NICOSIA. PARTE LA DIFFERENZIATA PER I COMMERCIANTI

Parte da oggi la raccolta differenziata per le attività commerciali. La raccolta verrà effettuata per carta, cartone, vetro, imballaggi e umido. Nella giornata odierna dovrebbe arrivare l’ordinanza sindacale con il sindaco Luigi Bonelli disporrà quanto deciso ieri, nel vertice operativo tra amministrazione e Multiecoplast, che gestisce il servizio di igiene ambientale. La differenziata prodotta dalle attività commerciali verrà conferita nell’area dell’ex discarica Canalotto dove si attiverà un deposito temporaneo, in attesa della realizzazione del Centro comunale di raccolta.

La “disposizione d’emergenza” è divenuta necessaria a seguito delle disposizioni regionali del presidente della Regione Sicilia e dell’ordinanza del 14 luglio 2016: «ricorso temporaneo ad una speciale forma di gestione dei rifiuti nel territorio della Regione Siciliana, per il periodo dal 15 luglio 2016 e sino al 20 luglio 2016, al fine di evitare l’insorgere di emergenze igienico-sanitarie, di ordine pubblico e sociale». Il Comune di Nicosia per quanto riguarda il mese di luglio, secondo i dati tabellari riportati nell’ordinanza che fissa il tetto massimo di conferimento in discarica per ogni comune siciliano, potrà conferire un massimo di 11,8 tonnellate di rifiuti.

Nicosia nel mese di giugno 2016 ha conferito in discarica un totale di 12,4 tonnellate di rifiuto. Il “surplus” sarebbe dunque di 1,2 tonnellate e creerebbe enormi problemi alla città se non venisse conferito e restasse sui camion e nei cassonetti, anche in considerazione delle elevate temperature di questi giorni. La “disposizione d’emergenza” e l’avvio della differenziata per le attività commerciali ridurrebbe il volume complessivo di rifiuti prodotti dalla città, con un alleggerimento importante se si considera vetro e carta.

La differenziata delle attività commerciali verrà conferita nell’ex discarica Canalotto dove verrà attivato un deposito temporaneo per lo smistamento. In seguito, la differenziata, verrà raccolta e recuperata presumibilmente dai Consorzi di filiera. La Sicilia ha le percentuali più basse, per quanto riguarda la raccolta differenziata, tra le regioni italiane. Il Dipartimento acque e rifiuti della Sicilia ha imposto livelli minimi percentuali sulla differenziata che i Comuni devono raggiungere entro l’anno.

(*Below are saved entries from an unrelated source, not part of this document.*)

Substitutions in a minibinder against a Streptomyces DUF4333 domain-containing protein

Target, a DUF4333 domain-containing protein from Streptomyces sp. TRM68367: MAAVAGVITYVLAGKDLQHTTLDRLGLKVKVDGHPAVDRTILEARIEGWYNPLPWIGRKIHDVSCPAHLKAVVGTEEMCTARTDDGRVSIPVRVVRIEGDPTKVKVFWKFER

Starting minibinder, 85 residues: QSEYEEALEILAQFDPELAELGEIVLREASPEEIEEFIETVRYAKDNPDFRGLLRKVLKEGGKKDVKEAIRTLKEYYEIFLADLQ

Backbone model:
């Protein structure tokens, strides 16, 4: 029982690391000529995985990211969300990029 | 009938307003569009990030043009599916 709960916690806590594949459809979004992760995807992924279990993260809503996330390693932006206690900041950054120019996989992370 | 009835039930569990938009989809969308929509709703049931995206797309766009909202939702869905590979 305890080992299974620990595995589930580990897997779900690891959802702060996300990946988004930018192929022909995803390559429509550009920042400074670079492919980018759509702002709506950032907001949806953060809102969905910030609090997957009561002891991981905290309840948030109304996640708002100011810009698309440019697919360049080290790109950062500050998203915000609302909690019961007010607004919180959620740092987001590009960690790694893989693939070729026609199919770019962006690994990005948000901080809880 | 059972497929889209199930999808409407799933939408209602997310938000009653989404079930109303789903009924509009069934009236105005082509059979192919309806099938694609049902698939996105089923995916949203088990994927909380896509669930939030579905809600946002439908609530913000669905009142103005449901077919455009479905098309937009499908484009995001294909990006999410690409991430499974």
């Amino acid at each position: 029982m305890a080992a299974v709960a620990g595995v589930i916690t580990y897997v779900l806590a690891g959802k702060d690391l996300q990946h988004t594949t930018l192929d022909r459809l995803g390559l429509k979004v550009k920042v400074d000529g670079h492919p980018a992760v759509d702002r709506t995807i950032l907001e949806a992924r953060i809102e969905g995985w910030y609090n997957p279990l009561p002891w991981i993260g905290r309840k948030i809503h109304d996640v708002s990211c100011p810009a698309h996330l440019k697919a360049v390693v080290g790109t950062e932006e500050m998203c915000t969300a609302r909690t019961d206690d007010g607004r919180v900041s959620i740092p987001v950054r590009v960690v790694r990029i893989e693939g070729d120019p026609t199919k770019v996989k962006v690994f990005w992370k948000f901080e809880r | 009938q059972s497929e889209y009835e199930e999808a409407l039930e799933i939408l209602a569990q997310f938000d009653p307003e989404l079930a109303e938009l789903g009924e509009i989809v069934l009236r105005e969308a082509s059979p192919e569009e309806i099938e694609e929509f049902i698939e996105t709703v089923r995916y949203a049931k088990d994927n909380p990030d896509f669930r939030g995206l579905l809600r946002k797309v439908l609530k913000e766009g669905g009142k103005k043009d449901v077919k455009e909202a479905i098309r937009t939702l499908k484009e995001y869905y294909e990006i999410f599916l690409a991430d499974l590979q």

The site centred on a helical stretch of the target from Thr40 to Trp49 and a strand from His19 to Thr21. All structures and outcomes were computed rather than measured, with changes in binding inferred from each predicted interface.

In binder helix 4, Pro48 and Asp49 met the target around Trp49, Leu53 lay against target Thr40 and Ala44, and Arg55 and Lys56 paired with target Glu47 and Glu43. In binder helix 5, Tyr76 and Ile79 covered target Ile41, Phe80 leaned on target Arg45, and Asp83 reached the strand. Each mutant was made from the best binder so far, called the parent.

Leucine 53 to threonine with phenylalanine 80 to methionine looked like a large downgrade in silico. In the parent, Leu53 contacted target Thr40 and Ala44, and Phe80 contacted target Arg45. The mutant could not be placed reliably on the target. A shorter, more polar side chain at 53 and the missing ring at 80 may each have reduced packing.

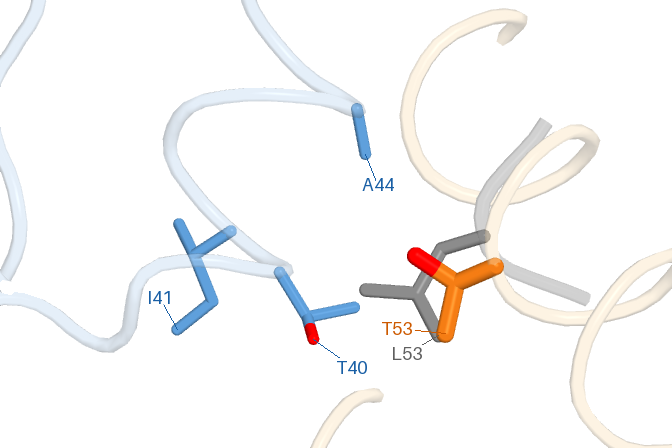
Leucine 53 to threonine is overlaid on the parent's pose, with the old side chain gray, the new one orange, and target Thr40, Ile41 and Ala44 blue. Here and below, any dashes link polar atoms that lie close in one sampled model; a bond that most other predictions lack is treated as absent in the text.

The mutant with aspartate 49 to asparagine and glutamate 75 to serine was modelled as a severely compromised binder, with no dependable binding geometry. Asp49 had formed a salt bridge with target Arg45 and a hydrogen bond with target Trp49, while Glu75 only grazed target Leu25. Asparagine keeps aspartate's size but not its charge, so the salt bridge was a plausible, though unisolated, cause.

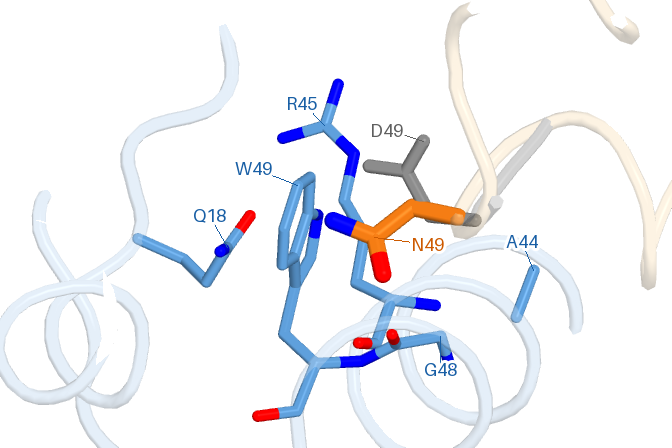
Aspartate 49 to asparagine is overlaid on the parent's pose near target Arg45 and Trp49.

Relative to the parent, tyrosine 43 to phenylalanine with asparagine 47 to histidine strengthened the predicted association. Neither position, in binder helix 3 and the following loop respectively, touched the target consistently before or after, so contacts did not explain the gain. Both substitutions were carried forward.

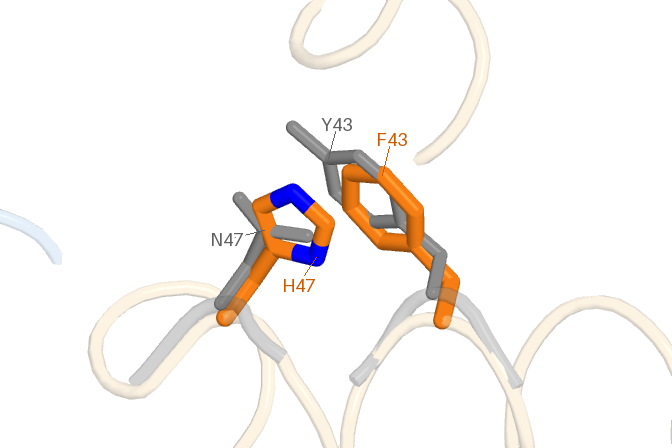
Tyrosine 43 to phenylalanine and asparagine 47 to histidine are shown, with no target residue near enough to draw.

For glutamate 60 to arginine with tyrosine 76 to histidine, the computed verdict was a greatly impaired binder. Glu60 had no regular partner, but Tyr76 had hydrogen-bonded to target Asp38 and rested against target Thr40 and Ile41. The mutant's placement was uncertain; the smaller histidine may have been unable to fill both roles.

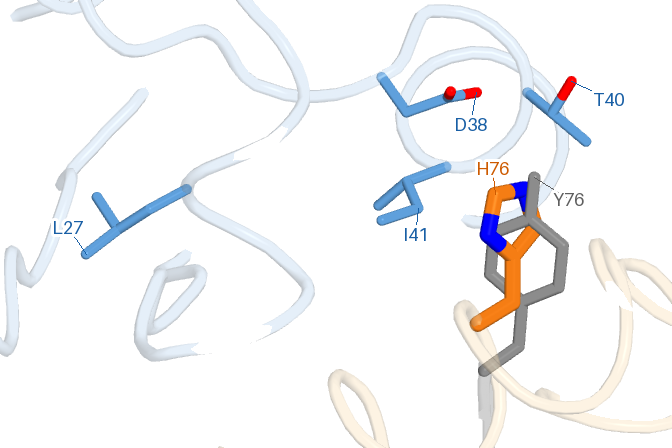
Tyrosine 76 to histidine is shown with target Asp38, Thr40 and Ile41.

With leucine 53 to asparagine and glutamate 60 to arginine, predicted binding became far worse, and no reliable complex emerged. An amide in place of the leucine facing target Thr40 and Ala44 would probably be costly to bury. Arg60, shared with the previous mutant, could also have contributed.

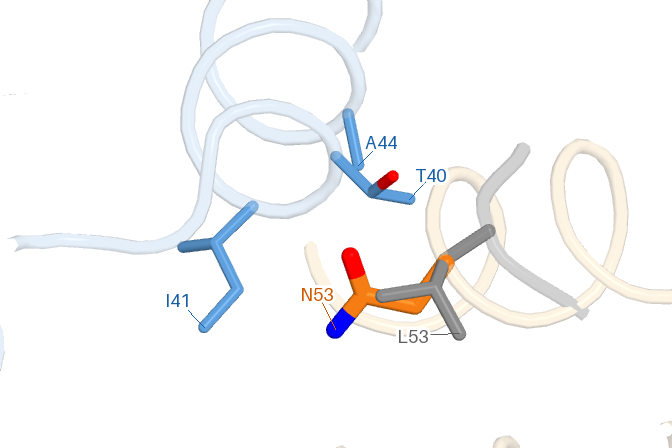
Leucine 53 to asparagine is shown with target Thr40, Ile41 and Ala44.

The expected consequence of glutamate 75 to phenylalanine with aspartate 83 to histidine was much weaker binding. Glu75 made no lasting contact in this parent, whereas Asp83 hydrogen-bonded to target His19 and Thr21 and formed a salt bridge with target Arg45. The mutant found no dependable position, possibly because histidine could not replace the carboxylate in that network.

Se Nicosia non raggiungerà il 65% di differenziata entro il 30 ottobre rischia pesanti sanzioni e ulteriori costi per il conferimento in discarica che ricadranno sui cittadini. Secondo le previsioni l’avvio della differenziata doveva avvenire entro febbraio 2016. Adesso diventa una necessità improrogabile avere un Ccr funzionale ed efficiente, per avviare, in teoria nel minor tempo possibile, la raccolta differenziata e raggiungere le percentuali prefissate. Nel dicembre del 2015 in un’assemblea nell’aula consiliare era stato presentato il Piano con il quale l’azienda si era aggiudicata il bando. Questo prevede il raggiungimento, entro il primo anno, del 65% di raccolta differenziata e del 70% per il secondo anno; il recupero di materia per il 55% nel primo anno e del 65% per il secondo anno.